【内容提要】虽然我国《民法总则》对民法的大多数一般原则做出了规定,但是,它没有也不可能对民法的所有一般原则做出规定,因此,在民法领域,除了制定法所规定的一般原则之外,非制定法上的一般原则也是存在的。无论是制定法上的一般原则还是非制定法上的一般原则,它们并非均是强制性的法律规范,更不可能均是公共秩序性质的法律规范。在民法一般原则的性质方面,人们应当明确区分补充性的一般原则、强制性的一般原则和公共秩序性的一般原则。
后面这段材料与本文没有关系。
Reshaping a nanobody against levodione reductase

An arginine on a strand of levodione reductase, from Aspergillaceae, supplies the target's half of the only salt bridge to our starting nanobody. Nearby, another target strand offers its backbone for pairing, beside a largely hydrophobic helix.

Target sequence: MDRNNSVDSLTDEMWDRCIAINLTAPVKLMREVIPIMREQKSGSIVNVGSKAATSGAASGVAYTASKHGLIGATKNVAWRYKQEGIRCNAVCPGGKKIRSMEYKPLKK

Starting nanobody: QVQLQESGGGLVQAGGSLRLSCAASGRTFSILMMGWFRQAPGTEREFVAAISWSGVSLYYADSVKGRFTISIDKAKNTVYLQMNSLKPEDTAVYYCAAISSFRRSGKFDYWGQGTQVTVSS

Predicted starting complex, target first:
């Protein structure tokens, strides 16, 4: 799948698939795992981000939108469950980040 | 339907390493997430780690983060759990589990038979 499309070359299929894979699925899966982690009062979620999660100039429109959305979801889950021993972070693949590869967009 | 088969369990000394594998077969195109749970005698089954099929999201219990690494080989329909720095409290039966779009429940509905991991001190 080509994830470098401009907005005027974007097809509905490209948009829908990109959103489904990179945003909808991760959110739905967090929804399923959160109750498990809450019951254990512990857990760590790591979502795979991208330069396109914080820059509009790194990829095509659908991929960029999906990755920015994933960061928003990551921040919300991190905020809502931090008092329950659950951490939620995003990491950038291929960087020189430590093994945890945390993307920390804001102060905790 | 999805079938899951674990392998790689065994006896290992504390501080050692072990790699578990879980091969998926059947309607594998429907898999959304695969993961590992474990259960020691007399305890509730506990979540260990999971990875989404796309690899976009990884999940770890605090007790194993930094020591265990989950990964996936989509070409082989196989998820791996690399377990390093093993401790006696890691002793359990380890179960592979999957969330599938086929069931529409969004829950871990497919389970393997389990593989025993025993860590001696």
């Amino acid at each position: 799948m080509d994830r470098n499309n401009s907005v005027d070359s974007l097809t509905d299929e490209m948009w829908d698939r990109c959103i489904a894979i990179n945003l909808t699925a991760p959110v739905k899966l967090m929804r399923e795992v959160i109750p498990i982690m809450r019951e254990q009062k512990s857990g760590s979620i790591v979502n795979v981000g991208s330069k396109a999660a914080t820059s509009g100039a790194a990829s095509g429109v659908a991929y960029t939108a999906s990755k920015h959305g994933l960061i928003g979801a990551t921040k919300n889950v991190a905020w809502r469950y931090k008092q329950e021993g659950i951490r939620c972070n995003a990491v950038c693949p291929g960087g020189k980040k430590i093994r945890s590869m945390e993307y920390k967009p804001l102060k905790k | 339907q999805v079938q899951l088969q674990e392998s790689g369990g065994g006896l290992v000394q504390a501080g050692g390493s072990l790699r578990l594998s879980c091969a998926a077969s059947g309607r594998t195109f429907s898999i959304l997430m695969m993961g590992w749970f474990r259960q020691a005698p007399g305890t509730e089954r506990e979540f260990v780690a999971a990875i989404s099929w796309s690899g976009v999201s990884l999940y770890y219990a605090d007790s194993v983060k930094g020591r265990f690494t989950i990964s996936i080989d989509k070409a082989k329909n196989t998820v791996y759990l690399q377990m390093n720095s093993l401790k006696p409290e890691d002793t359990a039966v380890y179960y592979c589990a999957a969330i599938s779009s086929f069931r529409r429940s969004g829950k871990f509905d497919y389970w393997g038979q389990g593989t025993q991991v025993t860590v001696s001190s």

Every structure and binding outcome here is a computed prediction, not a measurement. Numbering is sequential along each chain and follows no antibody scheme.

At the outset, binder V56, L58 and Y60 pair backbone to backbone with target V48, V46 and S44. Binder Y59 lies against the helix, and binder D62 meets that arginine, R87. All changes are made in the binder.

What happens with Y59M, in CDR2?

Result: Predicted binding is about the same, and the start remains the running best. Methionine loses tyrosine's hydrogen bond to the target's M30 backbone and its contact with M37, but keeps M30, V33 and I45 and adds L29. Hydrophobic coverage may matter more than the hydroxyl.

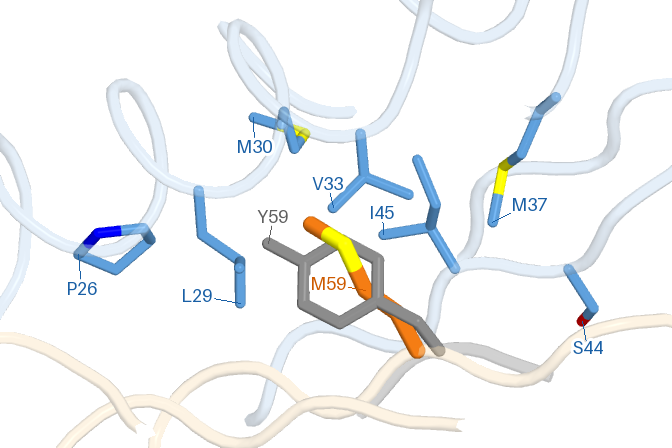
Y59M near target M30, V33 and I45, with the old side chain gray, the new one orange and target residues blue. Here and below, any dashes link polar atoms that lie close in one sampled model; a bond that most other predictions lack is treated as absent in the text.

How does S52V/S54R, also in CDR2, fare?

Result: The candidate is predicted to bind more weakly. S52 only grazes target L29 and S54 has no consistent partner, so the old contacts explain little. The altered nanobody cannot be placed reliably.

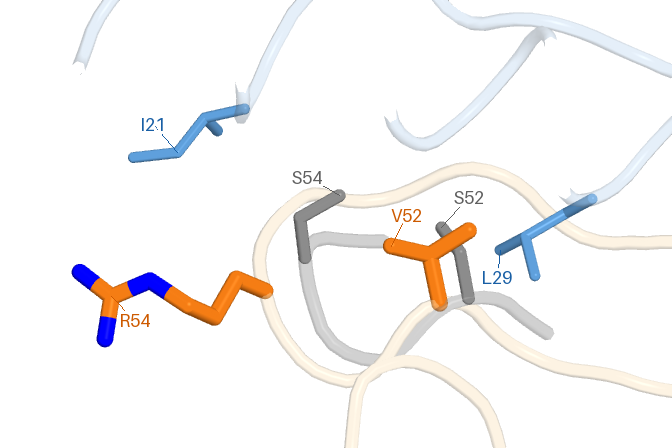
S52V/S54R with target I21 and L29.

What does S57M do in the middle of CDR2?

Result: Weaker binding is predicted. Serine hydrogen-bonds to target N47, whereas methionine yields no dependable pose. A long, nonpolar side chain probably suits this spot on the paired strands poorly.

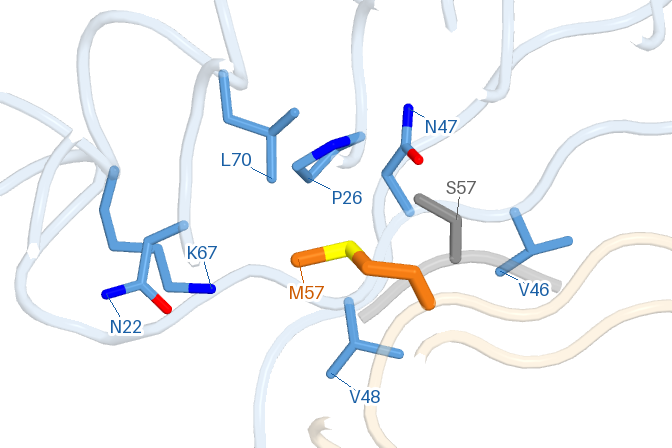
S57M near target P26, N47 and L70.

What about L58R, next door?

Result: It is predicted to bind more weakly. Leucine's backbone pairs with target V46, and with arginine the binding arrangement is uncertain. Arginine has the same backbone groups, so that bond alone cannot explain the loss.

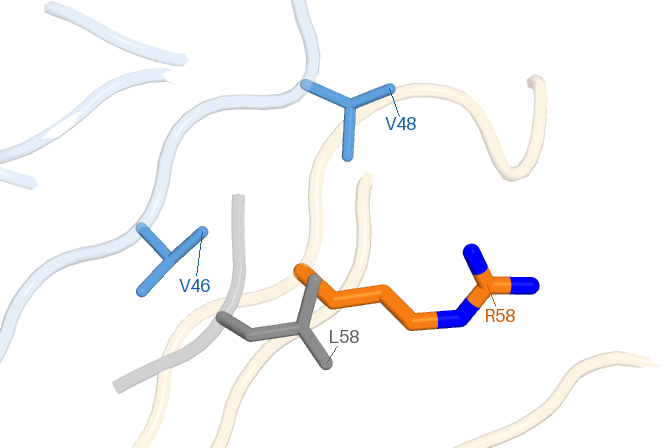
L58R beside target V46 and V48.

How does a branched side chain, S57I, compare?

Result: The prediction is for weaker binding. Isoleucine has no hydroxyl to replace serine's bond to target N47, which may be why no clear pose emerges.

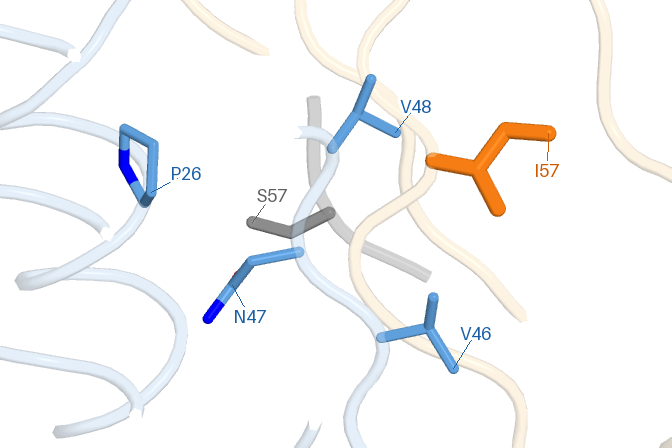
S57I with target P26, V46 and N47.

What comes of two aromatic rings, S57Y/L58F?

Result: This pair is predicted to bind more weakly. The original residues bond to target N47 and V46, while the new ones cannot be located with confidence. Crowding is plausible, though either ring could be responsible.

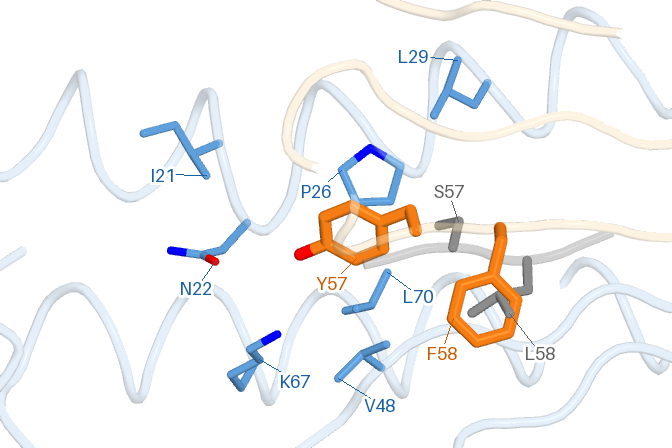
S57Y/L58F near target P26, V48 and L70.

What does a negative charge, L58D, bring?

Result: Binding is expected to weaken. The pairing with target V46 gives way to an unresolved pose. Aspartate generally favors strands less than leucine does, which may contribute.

【关键词】民法的基本原则;民法的一般原则;法律规范;一般原则的补充性;一般原则的强制性;一般原则的公共秩序性
一、民法一般原则的两种表现形式
(一)民法的一般原则包含制定法上的一般原则和非制定法上的一般原则
任何民事法律规范,只要其适用范围极端广泛,能够在一系列不确定的法律状况当中得到一系列不确定的适用,均为民法的一般原则。因此,民法的一般原则在性质上不过是一种民事法律规范。该种民事法律规范或者由立法者在他们制定的民法当中做出明确规定,或者由法官在其司法判例当中发现。当民法的基本原则被立法者所规定时,它们被称为制定法上的一般原则(lesprincipesgénérauxdudroitécritslesprincipesgénérauxdudroitsecundumlegem);而当民法的基本原则经由法官在其司法判例当中所发现时,它们被称为非制定法上的一般原则(lesprincipesgénérauxdudroitnonécritslesprincipesgénérauxdudroitsupralegem)。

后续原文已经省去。